DINKUM DINING
Chick on a stick
Mutton birds - a tasty dish credited with promoting good health, longevity and freedom from colds and other ailments
Story: Brian Kennedy and Bernie Slattery
Photos: Adrian Millman and Reg Ryan
The best place to try mutton bird is in its natural habitat on the remote Hunter Island group in Bass Strait off the tip of north-west Tasmania.
Here on these wind blown islands with their indescribable untouched beauty, you travel among spectacular sandbars and reefs in search of natural produce.
OUTBACK's "nomadic chef", Adrian Millman, says mutton bird deserves to be better known. Its official name is the short-tailed shearwater, a bird that flies incredible distances between the Artic and Tasmania each year. The misleading nickname "mutton bird" was originally applied to the species by early settlers. Perhaps a better name would be the Aboriginal word yolla.
Adrian says it has a unique taste that is certainly nothing like mutton. It can be best described as a blend between turkey, snake and rabbit, with a finish of a lovely sea oil taste.
It is a classy bird, which is jam-packed with nutrients, and for sheer taste and flavor it is worthy of the finest tables.

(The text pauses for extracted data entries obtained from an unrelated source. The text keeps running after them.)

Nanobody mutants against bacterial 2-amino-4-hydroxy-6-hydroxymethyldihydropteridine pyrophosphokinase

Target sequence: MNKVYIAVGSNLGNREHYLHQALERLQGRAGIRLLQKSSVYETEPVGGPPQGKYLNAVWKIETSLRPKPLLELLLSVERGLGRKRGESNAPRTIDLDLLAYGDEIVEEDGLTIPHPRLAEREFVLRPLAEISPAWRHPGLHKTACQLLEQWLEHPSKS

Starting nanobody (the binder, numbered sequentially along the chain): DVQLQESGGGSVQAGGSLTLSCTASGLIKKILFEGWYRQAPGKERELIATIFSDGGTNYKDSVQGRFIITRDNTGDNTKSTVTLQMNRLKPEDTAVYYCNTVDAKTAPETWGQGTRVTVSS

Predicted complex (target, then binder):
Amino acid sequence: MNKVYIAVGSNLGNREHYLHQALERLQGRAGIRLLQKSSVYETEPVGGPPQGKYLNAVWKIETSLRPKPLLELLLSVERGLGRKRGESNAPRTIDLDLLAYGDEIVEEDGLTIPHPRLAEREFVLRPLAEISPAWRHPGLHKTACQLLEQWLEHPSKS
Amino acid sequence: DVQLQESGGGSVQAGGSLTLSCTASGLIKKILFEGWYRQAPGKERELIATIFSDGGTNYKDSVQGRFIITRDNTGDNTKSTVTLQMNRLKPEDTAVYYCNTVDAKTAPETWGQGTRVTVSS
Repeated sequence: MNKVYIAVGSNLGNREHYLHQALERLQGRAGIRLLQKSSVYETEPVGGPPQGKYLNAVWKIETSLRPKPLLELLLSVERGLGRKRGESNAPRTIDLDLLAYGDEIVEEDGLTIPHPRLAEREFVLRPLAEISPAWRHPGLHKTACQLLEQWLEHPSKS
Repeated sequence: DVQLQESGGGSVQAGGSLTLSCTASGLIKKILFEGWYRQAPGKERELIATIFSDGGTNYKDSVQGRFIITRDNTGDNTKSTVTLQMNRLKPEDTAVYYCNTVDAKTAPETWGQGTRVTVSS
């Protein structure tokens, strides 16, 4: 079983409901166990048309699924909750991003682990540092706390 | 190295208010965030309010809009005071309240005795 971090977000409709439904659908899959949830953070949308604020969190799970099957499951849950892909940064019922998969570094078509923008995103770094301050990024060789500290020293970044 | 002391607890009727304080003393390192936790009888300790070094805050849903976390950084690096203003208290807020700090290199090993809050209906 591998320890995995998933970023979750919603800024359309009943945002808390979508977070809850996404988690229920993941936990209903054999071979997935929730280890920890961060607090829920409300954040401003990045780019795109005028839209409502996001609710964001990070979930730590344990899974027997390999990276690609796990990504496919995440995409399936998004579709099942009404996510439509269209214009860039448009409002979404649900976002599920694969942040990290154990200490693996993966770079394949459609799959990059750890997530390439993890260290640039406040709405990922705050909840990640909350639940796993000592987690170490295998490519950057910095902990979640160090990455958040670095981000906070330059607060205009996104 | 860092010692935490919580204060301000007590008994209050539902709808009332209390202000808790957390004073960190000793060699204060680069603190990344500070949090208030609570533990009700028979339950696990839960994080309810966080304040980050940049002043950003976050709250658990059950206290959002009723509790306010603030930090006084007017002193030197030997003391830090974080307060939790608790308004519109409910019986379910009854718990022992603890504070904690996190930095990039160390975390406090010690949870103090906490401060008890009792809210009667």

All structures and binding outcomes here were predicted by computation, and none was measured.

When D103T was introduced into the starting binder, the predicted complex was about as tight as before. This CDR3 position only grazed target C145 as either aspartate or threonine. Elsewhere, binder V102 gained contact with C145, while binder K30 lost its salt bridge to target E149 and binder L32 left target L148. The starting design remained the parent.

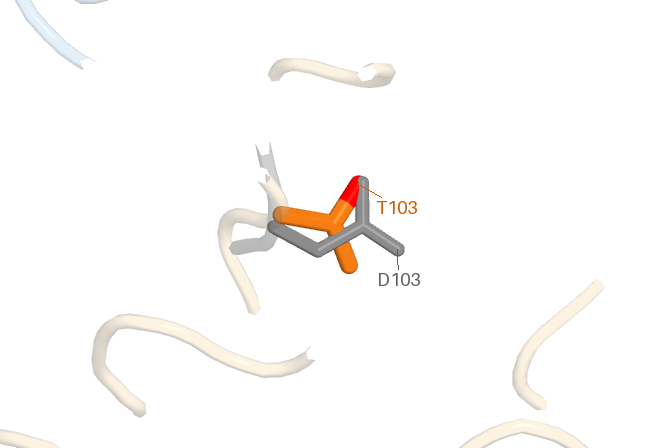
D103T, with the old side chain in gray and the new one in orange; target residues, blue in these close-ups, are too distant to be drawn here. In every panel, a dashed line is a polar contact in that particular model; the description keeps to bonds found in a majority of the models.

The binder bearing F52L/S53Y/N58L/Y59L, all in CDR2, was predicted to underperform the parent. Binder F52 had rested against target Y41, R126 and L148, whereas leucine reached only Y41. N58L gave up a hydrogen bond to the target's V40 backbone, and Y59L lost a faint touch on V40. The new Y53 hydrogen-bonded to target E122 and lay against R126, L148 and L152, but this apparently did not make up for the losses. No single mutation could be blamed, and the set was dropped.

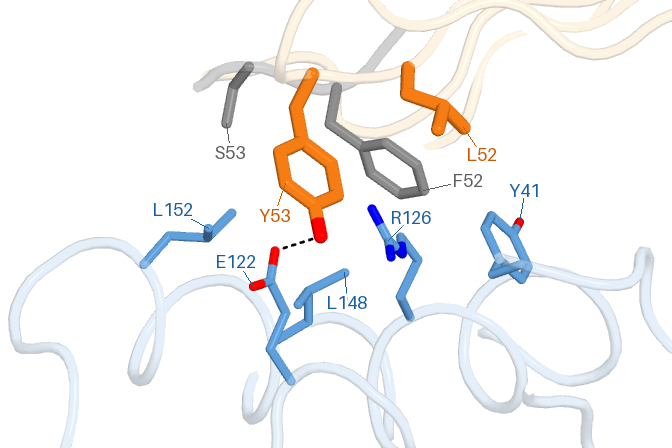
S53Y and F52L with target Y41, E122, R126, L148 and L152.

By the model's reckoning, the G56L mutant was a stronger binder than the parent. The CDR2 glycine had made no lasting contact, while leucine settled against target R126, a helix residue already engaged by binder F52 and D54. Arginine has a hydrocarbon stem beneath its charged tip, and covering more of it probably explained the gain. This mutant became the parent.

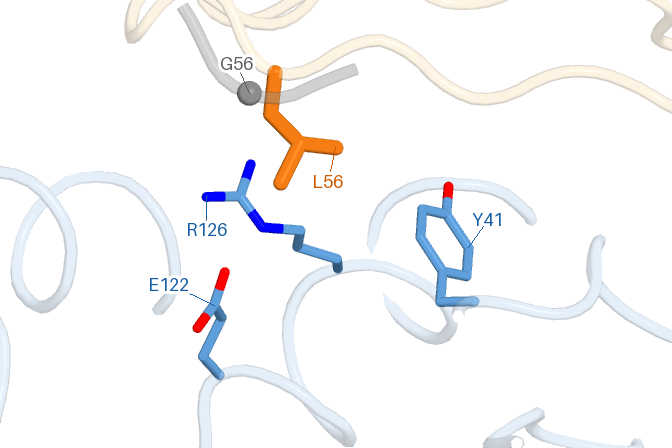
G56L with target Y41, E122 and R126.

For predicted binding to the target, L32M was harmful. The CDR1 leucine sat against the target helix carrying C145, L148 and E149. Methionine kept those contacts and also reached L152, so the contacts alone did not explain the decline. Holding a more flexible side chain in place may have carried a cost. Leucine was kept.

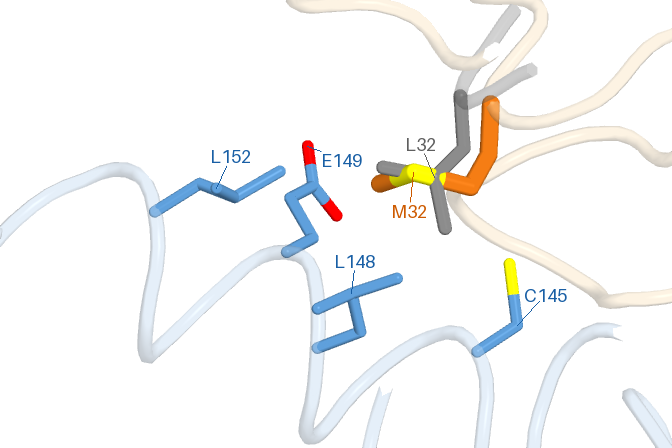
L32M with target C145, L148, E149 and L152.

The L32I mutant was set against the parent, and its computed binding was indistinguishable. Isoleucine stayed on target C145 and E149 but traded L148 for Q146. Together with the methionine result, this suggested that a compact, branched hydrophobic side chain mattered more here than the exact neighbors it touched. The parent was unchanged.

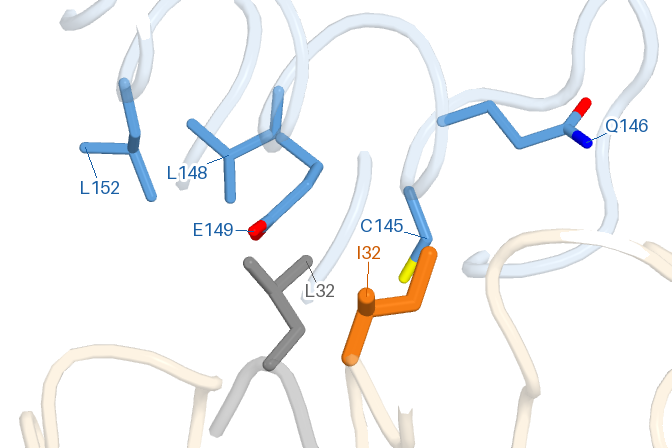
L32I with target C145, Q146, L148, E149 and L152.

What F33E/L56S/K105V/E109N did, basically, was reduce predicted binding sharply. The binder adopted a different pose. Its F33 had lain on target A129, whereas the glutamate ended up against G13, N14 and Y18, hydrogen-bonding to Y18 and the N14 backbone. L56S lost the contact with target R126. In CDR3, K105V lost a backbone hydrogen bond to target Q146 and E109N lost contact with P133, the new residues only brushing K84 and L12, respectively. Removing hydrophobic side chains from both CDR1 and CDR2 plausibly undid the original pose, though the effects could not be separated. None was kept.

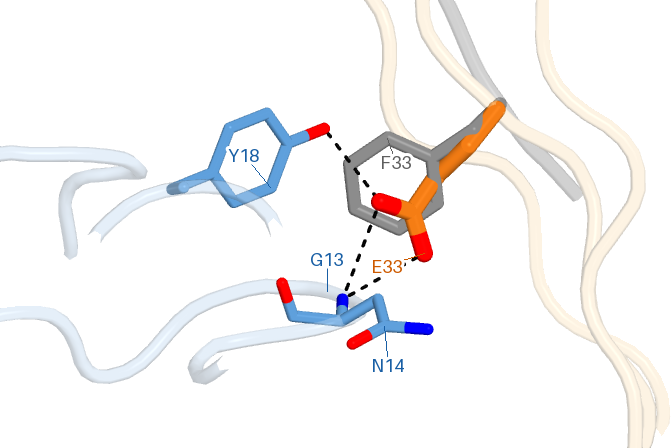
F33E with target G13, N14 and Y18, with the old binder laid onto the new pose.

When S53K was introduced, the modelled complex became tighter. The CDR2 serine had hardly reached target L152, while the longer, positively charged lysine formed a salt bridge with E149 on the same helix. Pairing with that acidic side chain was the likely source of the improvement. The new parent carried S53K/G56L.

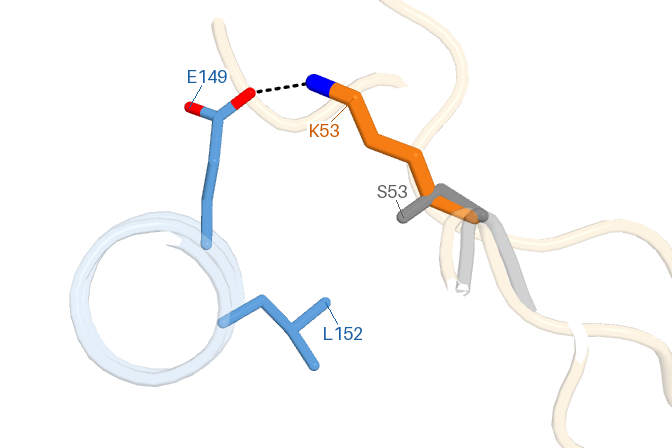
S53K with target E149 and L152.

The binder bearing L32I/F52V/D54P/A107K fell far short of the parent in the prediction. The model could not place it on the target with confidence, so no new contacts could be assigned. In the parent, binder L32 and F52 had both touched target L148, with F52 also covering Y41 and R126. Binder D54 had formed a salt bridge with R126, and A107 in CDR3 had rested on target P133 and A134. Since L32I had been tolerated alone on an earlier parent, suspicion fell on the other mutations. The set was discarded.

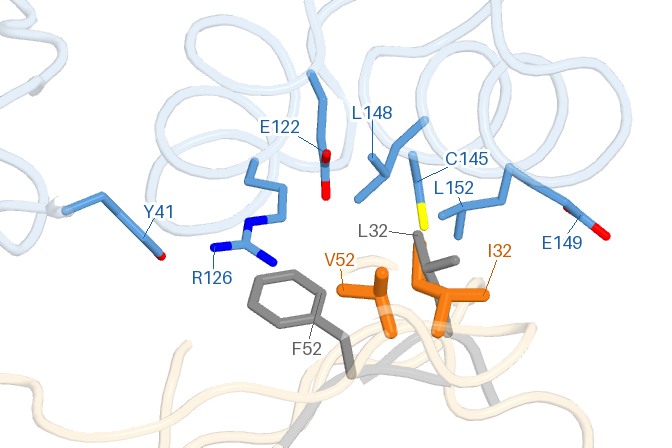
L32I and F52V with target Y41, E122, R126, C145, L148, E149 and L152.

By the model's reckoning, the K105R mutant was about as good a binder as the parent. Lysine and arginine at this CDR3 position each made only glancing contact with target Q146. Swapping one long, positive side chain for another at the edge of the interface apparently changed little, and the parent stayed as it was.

To reach Robbins Islands, residents have to wait for low tide to make a potentially treacherous crossing over the mud and wheel-sucking sand. Mutton bird processor Frank O'Reilley makes the trip regularly to the sandy western beach of Robbins Island. He then progresses north for another channel crossing to Walker Island, where he has been catching and processing mutton birds since 1971.